Ziya Jones, who identifies as queer and non-binary, said the study is a “really good starting point” to addressing the disparities that exist for LGBTQ+ patients and hopes it translates into action.
“Generally the health-care systems are not built for us,” they said.
Jones said they have personally felt “reticence” in the past when seeking mental-health care.
“[I’ve] met with therapists who didn’t necessarily have the language to speak about, you know, my personal experiences or who might have been sort of uncomfortable or didn’t necessarily know how to relate to sort of what was going on in my personal life,” said Jones, who lives in Montreal and now goes to a health clinic specializing in LGBTQ+ care.
Jones, who is the managing editor of a new Pink Triangle Press LGBTQ+ health information website called Script, said although people sometimes face “blatant homophobia or transphobia” from health-care providers, they are more often turned away from care because the provider doesn’t feel qualified to treat them.
“I think generally speaking, health-care professionals don’t feel that they have received enough training to treat … trans and non-binary people who are seeking gender-affirming care. And they may not even be necessarily aware of some of those spots where they don’t have the knowledge.”
Dr. James Owen, a family physician working with LGBTQ+ patients at a St. Michael’s Hospital clinic in Toronto who was not involved in the report, said the findings “unfortunately” don’t surprise him.
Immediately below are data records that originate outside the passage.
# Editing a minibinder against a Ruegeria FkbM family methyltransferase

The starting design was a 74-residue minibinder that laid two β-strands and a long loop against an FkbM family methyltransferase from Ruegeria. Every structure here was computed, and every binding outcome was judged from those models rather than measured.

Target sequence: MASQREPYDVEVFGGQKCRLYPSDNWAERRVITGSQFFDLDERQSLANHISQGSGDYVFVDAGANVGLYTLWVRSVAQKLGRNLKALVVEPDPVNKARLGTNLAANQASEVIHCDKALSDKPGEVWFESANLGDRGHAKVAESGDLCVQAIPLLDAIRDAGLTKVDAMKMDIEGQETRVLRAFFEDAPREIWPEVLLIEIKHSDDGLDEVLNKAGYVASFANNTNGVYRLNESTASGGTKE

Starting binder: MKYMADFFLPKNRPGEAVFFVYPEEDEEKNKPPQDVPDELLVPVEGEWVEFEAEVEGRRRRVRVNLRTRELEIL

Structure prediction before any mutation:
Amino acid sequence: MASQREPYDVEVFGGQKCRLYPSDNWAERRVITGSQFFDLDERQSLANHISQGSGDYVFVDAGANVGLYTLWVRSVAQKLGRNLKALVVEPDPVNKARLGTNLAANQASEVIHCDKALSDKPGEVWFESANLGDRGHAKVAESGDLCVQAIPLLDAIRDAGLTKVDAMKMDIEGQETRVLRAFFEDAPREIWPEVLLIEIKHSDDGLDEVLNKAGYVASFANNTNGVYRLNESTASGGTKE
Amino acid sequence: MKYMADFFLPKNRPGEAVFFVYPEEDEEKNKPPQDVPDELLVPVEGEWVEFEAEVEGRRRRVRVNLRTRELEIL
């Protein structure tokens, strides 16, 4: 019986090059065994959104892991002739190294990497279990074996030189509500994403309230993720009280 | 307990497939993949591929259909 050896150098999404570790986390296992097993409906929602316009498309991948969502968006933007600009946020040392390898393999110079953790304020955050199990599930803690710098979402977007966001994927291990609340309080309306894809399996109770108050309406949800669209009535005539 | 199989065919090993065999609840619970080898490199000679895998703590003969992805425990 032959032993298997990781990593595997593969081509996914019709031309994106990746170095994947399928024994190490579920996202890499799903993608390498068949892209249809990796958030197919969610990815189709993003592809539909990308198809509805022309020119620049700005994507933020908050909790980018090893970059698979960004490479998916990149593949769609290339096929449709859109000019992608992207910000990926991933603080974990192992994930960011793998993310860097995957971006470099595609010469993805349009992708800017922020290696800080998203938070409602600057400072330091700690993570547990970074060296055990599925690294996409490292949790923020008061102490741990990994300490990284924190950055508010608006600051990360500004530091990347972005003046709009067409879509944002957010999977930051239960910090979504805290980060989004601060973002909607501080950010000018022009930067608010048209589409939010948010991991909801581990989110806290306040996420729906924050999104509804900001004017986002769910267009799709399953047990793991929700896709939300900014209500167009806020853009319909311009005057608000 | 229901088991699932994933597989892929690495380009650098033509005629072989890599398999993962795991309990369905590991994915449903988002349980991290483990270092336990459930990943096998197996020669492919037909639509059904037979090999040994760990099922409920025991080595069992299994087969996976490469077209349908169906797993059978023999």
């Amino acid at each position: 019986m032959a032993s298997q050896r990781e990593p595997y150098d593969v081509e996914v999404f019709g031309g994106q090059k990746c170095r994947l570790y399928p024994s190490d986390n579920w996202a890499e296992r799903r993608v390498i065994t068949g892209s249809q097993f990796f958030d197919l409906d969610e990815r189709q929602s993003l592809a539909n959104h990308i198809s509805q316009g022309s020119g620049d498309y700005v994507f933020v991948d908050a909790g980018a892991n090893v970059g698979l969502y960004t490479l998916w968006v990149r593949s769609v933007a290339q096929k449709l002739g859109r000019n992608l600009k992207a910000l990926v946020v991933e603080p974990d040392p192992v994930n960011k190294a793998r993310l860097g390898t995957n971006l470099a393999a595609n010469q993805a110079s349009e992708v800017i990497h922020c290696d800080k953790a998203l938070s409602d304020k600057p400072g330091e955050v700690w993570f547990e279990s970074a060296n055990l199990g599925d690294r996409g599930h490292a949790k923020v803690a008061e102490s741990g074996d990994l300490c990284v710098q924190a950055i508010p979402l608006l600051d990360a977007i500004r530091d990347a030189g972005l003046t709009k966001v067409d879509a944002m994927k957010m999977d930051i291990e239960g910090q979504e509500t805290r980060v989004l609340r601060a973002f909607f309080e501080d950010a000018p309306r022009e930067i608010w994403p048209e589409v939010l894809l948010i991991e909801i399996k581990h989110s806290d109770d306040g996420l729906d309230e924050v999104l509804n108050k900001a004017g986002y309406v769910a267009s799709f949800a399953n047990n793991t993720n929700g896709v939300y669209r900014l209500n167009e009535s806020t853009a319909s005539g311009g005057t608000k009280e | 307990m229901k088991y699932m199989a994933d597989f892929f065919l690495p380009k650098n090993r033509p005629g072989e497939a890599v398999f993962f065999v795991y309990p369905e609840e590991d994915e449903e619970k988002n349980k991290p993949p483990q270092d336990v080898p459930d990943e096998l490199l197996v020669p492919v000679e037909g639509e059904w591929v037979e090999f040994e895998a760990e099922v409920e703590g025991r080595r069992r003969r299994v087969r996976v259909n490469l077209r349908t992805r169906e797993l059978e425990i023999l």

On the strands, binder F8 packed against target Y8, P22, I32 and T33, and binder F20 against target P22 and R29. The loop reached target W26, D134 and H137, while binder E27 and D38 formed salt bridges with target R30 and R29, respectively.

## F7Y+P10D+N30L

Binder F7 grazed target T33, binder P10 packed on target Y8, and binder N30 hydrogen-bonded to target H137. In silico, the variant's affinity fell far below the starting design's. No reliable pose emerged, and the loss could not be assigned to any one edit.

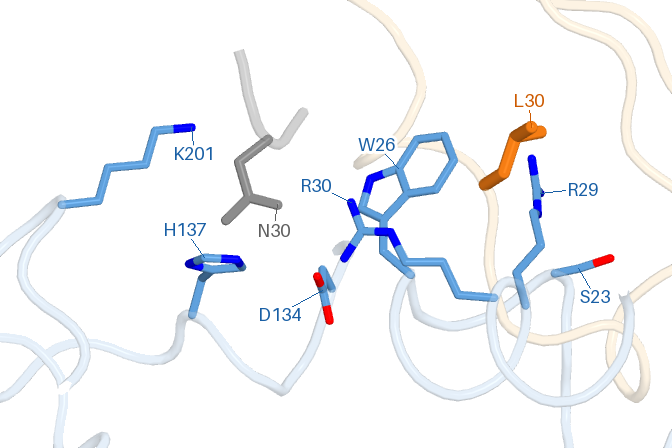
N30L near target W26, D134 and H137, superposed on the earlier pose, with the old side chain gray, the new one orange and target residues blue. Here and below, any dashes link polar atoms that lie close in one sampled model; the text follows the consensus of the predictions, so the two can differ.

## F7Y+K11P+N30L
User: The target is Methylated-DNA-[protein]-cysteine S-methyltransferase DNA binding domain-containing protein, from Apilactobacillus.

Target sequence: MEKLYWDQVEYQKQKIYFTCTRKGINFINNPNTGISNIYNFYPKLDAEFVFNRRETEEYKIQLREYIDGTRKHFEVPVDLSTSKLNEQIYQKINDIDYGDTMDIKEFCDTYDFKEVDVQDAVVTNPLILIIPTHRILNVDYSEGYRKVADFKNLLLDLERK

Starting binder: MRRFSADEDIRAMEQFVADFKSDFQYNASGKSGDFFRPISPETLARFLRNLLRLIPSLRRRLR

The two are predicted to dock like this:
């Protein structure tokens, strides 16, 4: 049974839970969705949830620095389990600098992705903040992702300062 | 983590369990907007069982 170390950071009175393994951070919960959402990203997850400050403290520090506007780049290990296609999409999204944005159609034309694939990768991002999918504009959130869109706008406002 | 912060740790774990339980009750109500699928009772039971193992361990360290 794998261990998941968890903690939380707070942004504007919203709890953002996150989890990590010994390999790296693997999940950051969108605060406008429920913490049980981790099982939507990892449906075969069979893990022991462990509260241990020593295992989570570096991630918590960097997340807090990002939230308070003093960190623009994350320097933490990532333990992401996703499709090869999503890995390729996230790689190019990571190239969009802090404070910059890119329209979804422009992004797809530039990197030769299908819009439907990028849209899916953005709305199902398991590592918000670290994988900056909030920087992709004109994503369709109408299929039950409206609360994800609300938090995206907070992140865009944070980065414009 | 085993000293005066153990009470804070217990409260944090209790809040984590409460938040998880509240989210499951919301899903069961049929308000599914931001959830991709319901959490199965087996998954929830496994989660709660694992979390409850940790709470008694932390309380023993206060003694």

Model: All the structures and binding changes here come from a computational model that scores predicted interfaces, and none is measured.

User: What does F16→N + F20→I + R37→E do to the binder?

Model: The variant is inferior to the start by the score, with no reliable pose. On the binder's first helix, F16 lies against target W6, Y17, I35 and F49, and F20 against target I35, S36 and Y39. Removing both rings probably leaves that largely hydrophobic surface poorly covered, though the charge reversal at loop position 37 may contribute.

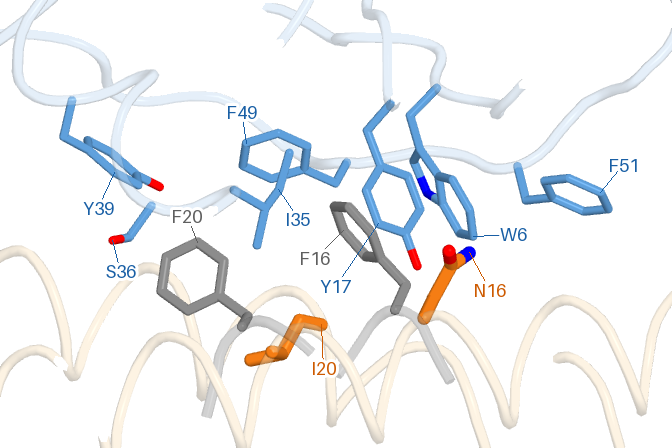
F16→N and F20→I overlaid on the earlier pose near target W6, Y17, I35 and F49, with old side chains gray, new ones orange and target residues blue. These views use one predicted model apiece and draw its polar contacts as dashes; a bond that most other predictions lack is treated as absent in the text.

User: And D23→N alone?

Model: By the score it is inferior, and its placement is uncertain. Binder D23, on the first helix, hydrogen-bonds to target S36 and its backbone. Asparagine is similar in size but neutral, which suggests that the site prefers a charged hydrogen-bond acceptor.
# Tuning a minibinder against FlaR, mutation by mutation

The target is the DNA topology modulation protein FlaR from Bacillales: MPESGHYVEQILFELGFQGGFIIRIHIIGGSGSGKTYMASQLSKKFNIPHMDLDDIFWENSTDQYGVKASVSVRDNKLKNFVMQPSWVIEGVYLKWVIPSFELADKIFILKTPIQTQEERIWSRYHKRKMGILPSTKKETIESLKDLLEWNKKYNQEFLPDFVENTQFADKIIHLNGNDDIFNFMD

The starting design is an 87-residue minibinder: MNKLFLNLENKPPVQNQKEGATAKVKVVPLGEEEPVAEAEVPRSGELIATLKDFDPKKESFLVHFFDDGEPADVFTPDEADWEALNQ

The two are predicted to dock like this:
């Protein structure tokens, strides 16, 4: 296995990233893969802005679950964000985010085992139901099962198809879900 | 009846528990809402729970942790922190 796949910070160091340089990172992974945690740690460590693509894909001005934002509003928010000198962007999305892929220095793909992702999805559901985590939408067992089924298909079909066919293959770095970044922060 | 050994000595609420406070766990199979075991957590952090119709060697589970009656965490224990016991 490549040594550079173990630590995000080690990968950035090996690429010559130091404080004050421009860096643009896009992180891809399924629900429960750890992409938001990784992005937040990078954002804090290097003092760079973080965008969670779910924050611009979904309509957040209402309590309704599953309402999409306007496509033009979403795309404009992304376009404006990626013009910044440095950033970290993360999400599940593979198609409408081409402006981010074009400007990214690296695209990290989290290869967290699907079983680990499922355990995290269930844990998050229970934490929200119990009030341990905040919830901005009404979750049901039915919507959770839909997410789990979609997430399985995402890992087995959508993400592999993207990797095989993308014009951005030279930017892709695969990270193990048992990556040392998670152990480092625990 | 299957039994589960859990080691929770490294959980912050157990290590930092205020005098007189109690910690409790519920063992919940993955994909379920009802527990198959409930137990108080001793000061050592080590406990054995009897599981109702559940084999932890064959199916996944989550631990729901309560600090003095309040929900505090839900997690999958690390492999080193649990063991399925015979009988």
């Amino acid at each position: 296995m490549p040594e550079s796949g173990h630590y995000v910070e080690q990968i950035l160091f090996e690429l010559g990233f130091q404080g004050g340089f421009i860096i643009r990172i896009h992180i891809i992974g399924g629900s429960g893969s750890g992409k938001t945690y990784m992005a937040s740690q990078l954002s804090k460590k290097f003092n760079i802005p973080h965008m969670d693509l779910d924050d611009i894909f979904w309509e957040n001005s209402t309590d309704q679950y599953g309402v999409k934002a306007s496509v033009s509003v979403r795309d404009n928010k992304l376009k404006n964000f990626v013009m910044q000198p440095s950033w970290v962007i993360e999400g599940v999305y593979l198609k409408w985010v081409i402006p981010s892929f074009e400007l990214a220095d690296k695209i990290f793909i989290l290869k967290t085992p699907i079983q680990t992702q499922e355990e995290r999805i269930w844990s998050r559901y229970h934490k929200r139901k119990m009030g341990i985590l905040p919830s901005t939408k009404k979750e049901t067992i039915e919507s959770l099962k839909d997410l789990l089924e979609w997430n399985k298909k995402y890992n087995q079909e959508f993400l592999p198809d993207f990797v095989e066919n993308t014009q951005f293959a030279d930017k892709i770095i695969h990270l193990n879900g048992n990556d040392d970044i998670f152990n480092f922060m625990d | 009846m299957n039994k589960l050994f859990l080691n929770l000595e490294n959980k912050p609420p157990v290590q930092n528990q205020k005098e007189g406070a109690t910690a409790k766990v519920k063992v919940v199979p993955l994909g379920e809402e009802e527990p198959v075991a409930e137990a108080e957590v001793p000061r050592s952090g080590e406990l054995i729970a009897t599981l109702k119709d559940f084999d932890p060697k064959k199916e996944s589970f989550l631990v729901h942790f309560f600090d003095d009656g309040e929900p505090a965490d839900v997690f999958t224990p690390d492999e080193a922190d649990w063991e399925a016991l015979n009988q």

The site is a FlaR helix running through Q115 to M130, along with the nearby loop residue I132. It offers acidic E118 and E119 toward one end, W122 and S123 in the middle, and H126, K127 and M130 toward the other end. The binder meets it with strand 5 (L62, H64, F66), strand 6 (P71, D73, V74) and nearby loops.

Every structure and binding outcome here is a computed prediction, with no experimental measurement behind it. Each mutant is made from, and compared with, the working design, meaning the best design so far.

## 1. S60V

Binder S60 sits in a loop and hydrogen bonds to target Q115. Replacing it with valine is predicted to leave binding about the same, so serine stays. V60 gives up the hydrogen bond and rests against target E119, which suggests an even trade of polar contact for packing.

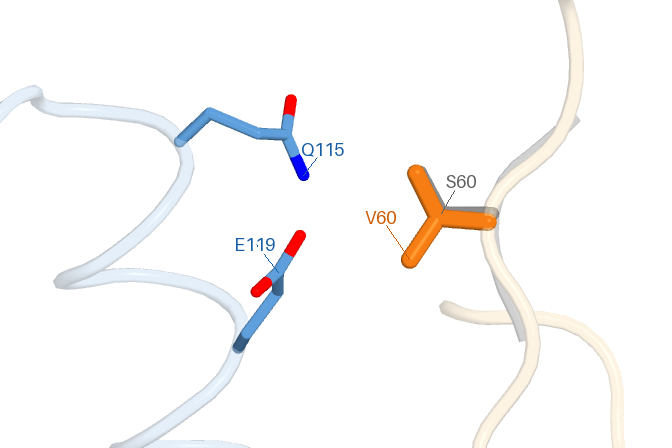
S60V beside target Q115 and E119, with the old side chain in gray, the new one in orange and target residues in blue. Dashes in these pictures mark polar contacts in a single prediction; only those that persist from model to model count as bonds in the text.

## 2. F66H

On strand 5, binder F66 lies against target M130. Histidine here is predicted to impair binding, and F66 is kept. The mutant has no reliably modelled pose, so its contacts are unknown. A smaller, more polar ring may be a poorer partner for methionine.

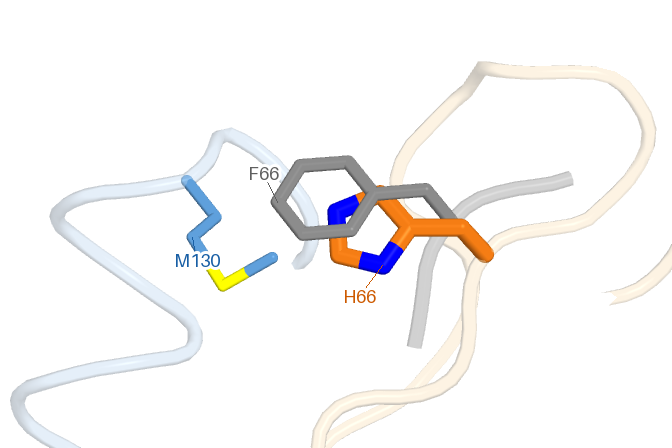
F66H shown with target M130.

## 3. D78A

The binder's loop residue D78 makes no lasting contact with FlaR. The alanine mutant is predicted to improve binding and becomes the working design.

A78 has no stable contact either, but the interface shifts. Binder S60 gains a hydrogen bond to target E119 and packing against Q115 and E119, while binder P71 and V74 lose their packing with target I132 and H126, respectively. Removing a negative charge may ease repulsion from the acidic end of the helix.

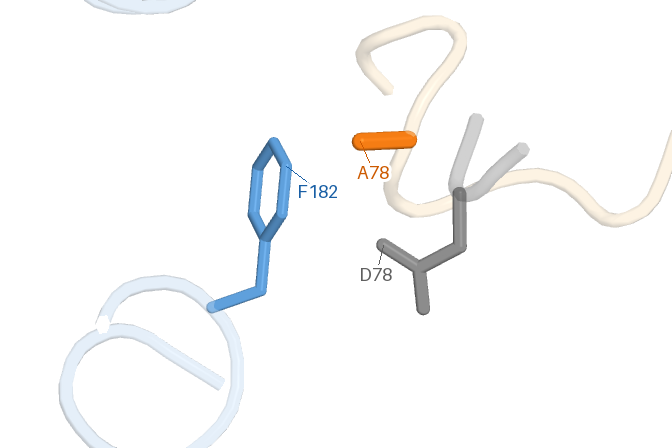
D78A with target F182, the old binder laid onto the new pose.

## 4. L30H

“I would say that the majority of patients who I work with have probably had some sort of negative experience in health care, either overt or subtle stigma, discrimination, or just simply a health-care provider who doesn’t fully understand how to meet their needs,” he said.
The Temerty Faculty of Medicine at the University of Toronto, where Owen is an assistant professor and director of the second-year program, has implemented a mandatory gender-diversity curriculum to prepare future doctors to provide care to LGBTQ+ patients.
The report provides more evidence that those patients “do have unmet health needs across the spectrum of health care and that there does continue to be a need for the health-care system to step up,” Owen said.
“I don’t expect every health-care provider to be an expert in trans and gender diverse health … but there are basic building blocks that every health-care provider should know to create that culturally safe environment for patients.”
Pink Triangle Press commissioned Environics Research to conduct the online survey of more than 2,100 Canadian adults between March 19 and April 13, 2025.
The participants included 1,062 people identifying as LGBTQ+ and 1,048 heterosexual, cisgender people.
The polling industry’s professional body, the Canadian Research Insights Council, says online surveys cannot be assigned a margin of error because they do not randomly sample the population.
Environics Research also did 16 virtual one-on-one interviews with health-care leaders, medical students, researchers, specialists in LGBTQ+ care and Indigenous people to delve more deeply into some of the issues identified in the survey.
This report by The Canadian Press was first published Jan. 29, 2026.
Canadian Press health coverage receives support through a partnership with the Canadian Medical Association. CP is solely responsible for this content.